とにかくもう、後戻りする事が決して出来ない以上、何が何でも新しく立ち上げた事務所を短期間で軌道に乗せなければならなかった。その為、私は松岡と毎日繰り返し、さながら俳優と監督になりきって私が書いた《 究極の超ウルトラスーパーAVアイドル王道マニュアル 》をシミュレートしたのだ。
私は一人で、そのマニュアルの脚本を書きそれを監督・演出し、さらに俳優として練習稽古に付き合うという、一人四役全てをこなす事となった。だがそうする事により、話し方1つとっても、どれだけ間が大事であるかが良く分かってくる。

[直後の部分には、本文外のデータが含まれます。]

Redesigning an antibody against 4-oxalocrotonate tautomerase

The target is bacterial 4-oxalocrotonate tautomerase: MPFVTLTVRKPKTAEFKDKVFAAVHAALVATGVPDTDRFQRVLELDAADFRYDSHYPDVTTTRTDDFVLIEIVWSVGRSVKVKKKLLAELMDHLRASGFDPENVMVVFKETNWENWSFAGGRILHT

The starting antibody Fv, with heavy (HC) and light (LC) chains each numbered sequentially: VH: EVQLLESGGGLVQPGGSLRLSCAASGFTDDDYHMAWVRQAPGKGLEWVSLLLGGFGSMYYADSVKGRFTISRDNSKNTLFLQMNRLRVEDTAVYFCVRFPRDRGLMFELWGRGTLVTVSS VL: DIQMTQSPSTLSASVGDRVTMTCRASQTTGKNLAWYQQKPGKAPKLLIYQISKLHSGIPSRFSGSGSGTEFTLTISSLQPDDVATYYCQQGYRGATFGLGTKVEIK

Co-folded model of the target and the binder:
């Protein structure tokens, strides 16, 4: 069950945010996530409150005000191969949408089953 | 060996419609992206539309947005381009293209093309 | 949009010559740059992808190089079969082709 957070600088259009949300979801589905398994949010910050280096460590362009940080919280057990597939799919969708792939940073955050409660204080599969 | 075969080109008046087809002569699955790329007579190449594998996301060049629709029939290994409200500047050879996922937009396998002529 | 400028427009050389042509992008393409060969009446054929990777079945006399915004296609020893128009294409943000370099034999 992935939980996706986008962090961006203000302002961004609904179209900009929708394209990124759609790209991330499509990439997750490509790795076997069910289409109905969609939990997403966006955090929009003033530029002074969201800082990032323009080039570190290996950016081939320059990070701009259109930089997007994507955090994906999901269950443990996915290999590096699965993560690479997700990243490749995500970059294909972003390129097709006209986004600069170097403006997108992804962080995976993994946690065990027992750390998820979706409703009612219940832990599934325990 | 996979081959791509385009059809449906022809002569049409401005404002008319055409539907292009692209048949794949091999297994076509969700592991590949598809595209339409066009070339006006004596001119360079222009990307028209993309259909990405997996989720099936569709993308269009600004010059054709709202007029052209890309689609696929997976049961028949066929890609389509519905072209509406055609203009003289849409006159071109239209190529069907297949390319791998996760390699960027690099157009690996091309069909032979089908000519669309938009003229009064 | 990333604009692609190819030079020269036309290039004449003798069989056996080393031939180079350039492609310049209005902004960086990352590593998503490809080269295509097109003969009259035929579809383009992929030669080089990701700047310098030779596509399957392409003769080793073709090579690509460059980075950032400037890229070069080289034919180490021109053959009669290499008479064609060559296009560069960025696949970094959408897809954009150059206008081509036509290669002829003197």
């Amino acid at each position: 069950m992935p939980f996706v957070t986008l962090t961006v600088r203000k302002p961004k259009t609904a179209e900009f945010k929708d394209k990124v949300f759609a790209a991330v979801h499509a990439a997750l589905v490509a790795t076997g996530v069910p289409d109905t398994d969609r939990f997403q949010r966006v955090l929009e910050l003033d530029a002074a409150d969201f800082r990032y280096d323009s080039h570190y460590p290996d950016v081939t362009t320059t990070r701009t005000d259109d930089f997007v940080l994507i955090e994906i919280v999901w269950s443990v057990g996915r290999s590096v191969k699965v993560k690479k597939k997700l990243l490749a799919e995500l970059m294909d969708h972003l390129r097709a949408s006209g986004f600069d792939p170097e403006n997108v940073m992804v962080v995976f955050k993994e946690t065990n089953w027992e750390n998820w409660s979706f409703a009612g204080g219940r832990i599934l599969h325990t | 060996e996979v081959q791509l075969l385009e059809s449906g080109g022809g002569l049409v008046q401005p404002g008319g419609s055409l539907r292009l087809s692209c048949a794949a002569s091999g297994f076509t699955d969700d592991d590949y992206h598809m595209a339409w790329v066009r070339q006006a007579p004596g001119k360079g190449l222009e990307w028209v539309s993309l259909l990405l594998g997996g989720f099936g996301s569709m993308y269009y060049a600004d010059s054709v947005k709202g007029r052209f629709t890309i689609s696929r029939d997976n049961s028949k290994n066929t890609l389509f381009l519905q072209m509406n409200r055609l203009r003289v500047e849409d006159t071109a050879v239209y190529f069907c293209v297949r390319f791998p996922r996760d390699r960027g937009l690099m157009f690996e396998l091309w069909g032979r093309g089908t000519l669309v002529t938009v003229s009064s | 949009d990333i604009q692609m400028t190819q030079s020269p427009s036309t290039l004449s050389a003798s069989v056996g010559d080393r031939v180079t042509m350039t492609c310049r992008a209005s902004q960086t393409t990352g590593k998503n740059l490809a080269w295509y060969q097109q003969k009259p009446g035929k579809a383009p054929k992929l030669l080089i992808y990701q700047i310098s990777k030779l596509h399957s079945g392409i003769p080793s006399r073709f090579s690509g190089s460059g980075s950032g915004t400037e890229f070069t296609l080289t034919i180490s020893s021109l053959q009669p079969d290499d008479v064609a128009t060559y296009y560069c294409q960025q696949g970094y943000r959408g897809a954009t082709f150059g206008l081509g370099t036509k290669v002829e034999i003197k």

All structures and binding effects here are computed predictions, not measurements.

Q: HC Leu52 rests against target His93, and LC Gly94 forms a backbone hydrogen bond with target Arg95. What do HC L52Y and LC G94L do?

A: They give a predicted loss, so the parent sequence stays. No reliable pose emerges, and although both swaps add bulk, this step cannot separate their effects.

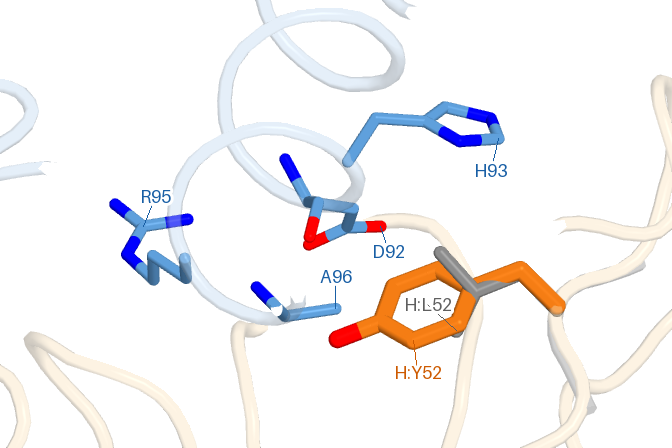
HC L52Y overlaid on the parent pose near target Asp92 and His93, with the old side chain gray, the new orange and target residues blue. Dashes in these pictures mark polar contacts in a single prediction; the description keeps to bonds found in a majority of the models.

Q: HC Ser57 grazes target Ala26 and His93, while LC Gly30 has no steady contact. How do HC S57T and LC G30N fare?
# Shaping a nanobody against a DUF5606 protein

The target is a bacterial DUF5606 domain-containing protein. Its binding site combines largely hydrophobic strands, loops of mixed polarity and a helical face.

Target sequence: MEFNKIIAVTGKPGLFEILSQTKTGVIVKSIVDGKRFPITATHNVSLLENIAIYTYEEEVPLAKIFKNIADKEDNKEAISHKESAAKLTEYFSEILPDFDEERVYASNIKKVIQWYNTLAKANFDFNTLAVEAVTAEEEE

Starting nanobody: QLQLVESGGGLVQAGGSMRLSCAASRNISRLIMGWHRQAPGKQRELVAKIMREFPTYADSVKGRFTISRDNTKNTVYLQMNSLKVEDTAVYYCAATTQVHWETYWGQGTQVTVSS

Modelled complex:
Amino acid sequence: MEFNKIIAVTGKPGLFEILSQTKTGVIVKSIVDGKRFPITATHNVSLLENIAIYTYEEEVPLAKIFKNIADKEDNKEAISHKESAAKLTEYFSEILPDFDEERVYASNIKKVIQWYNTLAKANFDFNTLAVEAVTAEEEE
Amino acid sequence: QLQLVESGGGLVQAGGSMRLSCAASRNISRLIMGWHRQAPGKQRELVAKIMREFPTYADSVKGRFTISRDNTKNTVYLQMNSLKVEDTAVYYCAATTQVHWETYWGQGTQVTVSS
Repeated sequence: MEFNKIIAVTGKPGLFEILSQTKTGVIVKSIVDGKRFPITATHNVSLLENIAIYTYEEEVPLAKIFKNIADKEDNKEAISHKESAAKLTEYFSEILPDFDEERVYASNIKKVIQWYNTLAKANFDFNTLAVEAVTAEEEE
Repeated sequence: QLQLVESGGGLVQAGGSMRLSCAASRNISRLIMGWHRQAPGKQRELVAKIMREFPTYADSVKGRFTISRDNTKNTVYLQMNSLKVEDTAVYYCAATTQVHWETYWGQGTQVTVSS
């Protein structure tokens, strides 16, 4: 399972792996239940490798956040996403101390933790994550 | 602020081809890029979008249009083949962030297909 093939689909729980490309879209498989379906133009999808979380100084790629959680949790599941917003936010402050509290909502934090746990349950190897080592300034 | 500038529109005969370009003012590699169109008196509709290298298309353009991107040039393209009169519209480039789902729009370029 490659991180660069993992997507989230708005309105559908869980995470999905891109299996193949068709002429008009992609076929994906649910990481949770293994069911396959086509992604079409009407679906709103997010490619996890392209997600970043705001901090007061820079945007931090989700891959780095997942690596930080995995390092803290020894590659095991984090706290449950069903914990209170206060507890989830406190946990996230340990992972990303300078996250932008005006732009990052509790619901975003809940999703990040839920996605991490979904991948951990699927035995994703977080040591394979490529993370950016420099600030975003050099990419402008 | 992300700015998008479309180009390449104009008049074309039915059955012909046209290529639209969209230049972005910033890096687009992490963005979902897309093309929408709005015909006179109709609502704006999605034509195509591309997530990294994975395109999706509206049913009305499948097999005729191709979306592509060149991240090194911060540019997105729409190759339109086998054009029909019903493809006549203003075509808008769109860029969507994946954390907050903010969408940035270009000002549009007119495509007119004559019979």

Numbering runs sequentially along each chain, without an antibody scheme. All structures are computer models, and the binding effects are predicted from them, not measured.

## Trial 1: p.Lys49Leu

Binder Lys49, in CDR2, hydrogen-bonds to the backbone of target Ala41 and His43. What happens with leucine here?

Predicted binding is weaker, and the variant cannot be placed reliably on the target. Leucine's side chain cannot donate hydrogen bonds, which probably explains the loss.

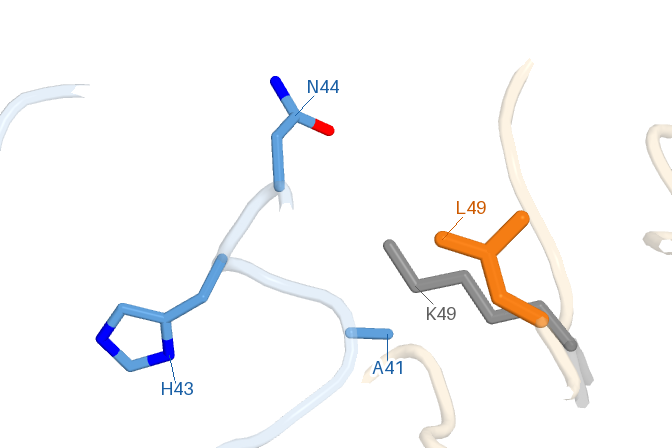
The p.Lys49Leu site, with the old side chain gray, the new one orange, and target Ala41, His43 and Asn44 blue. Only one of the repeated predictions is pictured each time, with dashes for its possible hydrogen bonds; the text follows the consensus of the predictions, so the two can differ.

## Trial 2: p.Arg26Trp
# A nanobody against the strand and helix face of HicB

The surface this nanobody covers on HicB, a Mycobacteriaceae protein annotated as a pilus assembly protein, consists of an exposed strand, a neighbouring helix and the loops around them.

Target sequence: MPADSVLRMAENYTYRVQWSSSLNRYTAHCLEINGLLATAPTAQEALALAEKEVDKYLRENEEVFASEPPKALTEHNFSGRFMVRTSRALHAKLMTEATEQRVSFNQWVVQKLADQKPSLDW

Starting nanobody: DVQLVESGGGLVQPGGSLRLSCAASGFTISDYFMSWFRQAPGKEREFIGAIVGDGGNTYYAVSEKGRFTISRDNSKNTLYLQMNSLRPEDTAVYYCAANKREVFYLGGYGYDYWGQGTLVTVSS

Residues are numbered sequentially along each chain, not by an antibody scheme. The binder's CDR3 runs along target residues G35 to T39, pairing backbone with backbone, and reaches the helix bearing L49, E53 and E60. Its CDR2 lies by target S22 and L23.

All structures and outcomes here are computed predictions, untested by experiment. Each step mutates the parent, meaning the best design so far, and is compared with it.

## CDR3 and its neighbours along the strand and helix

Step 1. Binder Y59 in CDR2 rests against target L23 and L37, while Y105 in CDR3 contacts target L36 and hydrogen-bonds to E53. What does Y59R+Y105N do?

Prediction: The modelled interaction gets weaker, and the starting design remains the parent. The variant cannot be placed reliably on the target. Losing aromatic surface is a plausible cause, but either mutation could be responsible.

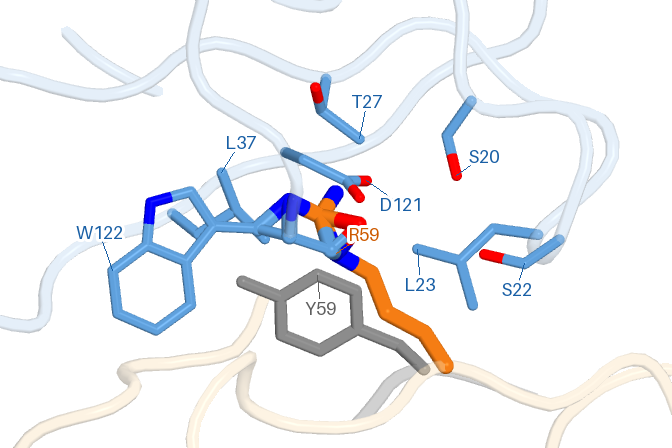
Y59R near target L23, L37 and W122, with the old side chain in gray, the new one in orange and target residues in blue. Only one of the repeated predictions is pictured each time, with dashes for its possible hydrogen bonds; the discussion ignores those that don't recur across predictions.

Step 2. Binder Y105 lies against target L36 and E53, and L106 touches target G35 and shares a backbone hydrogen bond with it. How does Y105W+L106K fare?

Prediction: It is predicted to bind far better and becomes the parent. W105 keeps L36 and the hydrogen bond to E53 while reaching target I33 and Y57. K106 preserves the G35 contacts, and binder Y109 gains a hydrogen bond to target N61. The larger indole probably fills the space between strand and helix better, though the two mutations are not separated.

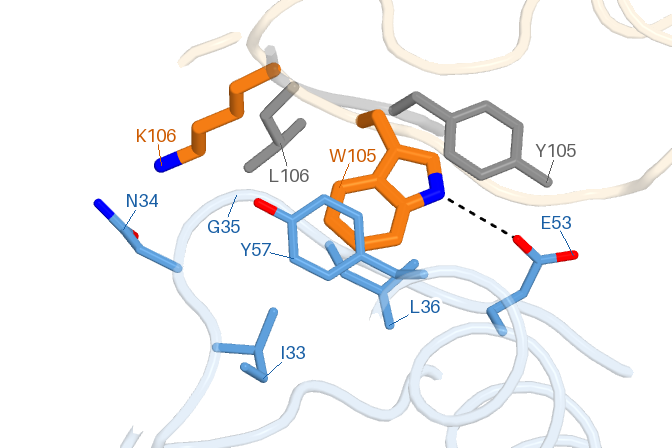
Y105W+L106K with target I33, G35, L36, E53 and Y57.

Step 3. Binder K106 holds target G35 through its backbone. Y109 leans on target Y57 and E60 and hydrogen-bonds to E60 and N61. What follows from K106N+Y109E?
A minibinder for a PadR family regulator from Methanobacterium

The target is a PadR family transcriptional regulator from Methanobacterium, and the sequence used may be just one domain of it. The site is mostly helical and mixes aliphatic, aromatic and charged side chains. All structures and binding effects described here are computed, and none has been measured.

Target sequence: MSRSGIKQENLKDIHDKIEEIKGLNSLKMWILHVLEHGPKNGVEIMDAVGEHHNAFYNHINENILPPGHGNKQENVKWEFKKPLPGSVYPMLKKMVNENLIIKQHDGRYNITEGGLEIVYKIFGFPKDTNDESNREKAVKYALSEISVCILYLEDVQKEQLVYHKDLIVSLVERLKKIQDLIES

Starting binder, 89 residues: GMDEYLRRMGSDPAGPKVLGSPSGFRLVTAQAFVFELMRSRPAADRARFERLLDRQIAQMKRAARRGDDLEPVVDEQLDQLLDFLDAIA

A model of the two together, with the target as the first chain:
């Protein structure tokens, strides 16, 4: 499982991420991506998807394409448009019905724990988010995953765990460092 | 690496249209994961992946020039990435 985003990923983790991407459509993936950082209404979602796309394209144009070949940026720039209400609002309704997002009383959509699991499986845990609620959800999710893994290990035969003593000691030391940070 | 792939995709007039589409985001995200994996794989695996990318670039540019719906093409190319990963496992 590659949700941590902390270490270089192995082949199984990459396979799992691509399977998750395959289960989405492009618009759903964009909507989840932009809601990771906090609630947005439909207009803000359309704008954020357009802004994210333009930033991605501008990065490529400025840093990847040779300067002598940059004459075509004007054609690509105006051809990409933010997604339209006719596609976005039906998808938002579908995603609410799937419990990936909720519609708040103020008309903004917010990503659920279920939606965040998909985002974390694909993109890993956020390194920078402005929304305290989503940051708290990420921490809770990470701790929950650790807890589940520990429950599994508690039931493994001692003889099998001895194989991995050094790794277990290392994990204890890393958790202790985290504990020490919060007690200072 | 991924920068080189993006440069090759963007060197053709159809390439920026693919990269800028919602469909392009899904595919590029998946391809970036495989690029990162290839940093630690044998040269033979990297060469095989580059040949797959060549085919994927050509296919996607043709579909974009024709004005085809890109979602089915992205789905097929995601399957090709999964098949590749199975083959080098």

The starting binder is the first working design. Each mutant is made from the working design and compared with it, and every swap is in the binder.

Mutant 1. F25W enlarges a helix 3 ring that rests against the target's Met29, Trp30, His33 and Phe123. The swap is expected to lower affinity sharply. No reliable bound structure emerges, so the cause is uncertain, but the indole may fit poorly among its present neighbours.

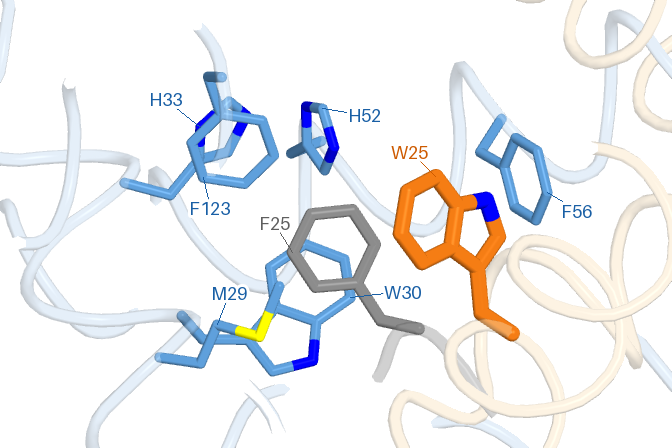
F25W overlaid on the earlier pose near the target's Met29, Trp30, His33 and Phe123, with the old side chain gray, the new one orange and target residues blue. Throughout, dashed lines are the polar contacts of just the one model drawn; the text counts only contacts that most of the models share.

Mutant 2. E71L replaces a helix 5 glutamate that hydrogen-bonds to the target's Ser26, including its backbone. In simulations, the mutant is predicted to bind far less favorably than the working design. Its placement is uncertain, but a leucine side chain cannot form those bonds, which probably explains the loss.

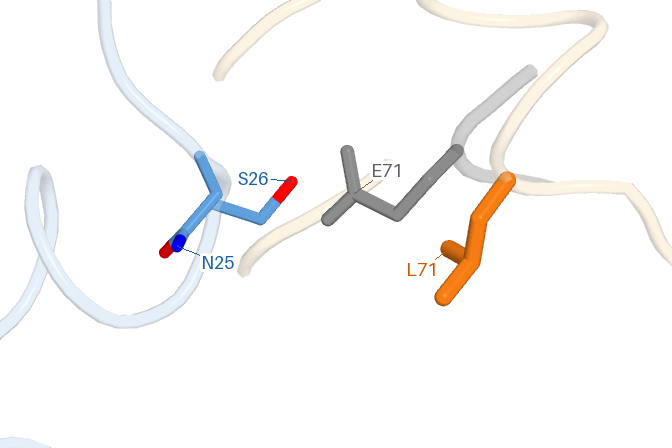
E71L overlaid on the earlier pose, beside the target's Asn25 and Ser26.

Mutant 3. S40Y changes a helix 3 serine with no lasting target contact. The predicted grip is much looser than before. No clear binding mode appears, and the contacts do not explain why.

強調して話さなければならない箇所は、ゆっくりと相手の目を見て大事なポイントを忘れさせないように、何度も念を押しながら話さなければならないのだという事が、松岡をプロデュースしてみてよく分かる。そして大事な箇所には、忘れない様に何十にもマルで囲んだり何度も繰り返して書いておいたり、蛍光ペンを引き、松岡が重要なポイントを話し忘れない様細かくチェックし、話し方から間合いまで全て詳細な説明を入れながら書いた。そしてそれをクイズ形式にしてテストしたり、質問をされた時の返答方法のQ&A集を使って徹底的に特訓を始めた。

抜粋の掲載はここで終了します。